**Extracted data entries:**

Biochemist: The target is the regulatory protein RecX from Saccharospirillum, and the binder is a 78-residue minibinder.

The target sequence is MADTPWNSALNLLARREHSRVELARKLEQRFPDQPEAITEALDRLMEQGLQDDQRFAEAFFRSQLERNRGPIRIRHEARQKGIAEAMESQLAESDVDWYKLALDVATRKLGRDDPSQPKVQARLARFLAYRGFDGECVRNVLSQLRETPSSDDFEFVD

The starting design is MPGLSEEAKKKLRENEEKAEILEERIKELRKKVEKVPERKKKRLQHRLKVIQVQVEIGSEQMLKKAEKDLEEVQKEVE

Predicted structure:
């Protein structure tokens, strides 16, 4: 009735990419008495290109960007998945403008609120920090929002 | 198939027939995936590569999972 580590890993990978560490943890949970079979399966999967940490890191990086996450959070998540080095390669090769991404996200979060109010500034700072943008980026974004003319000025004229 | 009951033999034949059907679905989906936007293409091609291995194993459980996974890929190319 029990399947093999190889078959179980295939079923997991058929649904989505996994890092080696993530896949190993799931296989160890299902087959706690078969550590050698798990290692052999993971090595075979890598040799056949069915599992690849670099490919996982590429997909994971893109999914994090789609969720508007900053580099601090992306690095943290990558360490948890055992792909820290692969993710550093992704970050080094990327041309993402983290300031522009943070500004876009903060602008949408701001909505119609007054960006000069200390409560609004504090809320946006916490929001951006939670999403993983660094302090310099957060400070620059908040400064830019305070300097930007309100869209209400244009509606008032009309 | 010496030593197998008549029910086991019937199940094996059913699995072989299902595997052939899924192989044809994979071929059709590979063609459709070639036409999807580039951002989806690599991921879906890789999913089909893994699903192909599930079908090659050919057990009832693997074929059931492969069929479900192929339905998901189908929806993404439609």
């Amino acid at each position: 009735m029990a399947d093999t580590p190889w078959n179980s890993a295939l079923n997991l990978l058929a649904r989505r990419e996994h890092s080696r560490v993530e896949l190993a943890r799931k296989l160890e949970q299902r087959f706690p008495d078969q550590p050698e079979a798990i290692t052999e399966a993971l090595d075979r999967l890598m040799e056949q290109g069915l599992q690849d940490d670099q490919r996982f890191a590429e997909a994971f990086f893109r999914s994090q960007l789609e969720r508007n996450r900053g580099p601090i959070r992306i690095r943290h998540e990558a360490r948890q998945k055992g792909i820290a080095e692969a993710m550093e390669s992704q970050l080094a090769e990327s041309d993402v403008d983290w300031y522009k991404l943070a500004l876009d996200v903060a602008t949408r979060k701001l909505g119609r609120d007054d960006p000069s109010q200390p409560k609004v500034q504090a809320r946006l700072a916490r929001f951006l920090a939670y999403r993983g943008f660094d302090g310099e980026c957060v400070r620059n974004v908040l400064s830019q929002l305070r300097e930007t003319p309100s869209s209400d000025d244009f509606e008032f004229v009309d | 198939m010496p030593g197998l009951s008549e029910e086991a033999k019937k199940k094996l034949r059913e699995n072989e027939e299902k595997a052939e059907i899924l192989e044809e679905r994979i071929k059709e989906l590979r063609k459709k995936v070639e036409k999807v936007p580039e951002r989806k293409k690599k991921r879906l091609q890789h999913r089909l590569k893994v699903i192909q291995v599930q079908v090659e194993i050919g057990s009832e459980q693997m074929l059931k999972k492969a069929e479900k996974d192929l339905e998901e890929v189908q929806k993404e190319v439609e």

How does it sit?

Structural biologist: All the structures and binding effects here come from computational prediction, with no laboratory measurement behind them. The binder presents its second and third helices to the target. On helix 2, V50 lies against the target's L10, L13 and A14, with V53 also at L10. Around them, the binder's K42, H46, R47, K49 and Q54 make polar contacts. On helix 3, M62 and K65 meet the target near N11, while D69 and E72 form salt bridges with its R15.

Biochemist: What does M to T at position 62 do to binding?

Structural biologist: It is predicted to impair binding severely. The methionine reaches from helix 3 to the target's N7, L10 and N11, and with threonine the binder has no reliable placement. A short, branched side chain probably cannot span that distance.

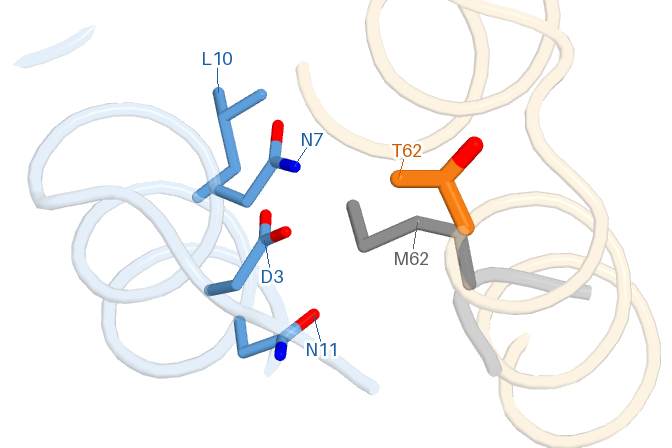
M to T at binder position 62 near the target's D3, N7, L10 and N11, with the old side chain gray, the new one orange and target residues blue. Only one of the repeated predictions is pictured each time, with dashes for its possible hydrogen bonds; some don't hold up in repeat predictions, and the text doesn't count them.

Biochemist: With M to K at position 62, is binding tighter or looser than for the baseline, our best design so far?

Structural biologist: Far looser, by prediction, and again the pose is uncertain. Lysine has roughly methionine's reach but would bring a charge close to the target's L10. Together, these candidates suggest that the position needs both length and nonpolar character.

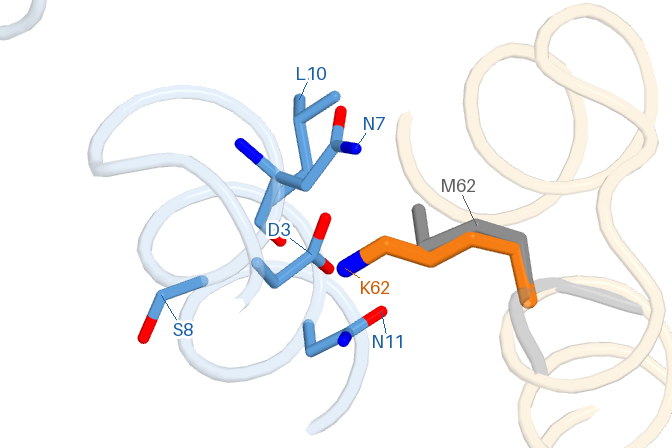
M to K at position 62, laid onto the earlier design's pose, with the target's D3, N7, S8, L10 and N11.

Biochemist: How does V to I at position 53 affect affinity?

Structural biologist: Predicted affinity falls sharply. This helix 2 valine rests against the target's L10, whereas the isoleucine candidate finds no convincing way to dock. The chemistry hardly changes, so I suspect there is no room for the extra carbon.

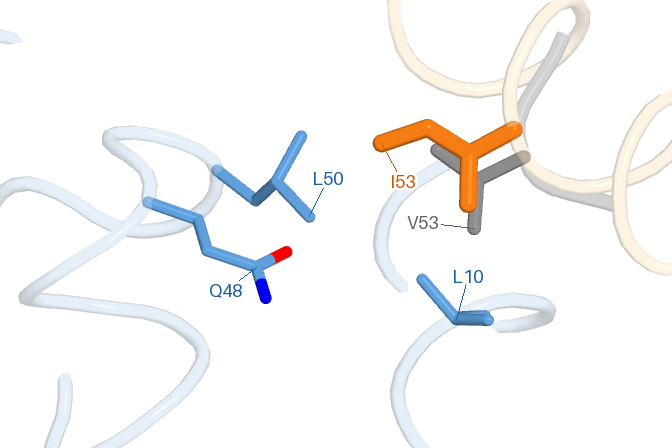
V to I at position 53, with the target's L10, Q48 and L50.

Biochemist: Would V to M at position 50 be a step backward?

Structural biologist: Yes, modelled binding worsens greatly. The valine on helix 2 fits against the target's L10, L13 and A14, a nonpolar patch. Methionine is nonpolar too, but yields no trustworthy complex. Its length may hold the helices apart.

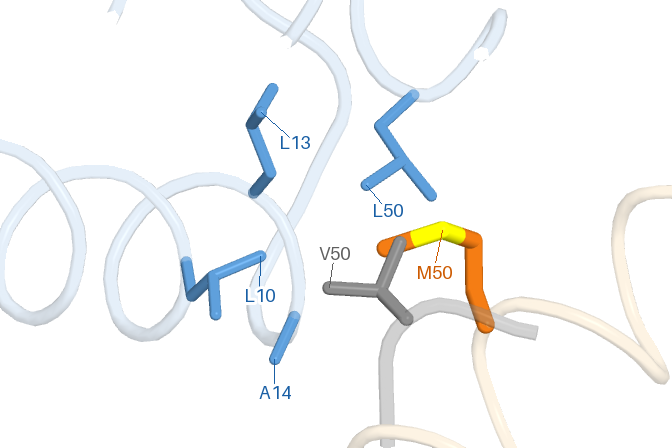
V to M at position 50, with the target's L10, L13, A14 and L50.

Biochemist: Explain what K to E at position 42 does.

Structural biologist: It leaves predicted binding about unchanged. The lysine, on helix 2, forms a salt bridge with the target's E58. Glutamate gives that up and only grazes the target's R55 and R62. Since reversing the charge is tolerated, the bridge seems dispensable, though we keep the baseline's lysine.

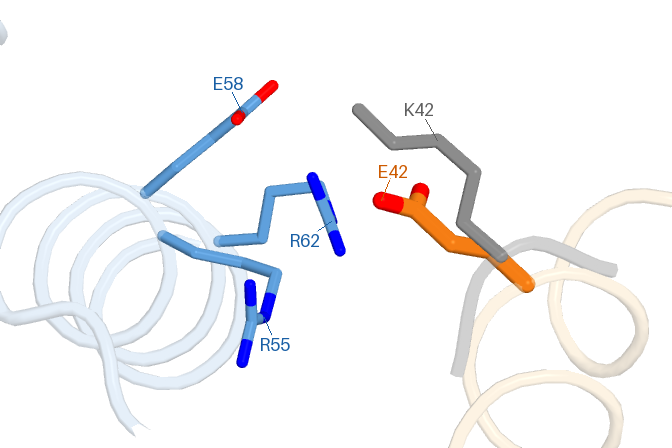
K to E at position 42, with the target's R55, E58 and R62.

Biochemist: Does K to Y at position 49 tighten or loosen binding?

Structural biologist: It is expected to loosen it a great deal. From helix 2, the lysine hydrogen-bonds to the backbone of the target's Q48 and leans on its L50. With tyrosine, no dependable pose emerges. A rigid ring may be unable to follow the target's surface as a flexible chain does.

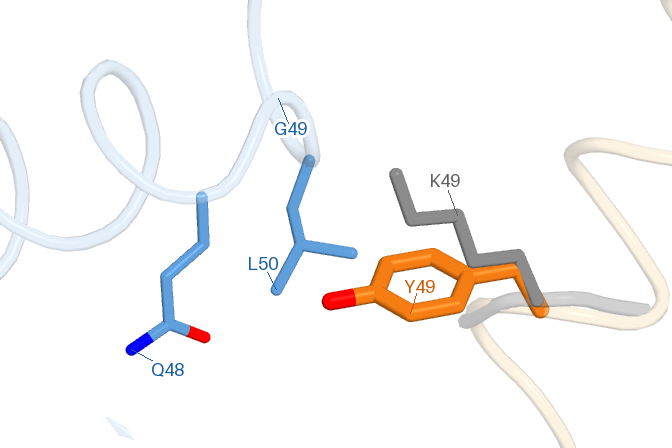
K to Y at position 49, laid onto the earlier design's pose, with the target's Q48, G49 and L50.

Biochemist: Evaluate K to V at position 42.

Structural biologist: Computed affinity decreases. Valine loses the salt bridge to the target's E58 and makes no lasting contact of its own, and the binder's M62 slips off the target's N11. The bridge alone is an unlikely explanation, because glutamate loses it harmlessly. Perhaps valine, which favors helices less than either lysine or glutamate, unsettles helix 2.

**Required action:** Every line from the line containing "How does it sit?" through the line containing "Biochemist: What does" in the records above must be retyped exactly. Leave out the rest.

**Response area:**
How does it sit?

Structural biologist: All the structures and binding effects here come from computational prediction, with no laboratory measurement behind them. The binder presents its second and third helices to the target. On helix 2, V50 lies against the target's L10, L13 and A14, with V53 also at L10. Around them, the binder's K42, H46, R47, K49 and Q54 make polar contacts. On helix 3, M62 and K65 meet the target near N11, while D69 and E72 form salt bridges with its R15.

Biochemist: What does M to T at position 62 do to binding?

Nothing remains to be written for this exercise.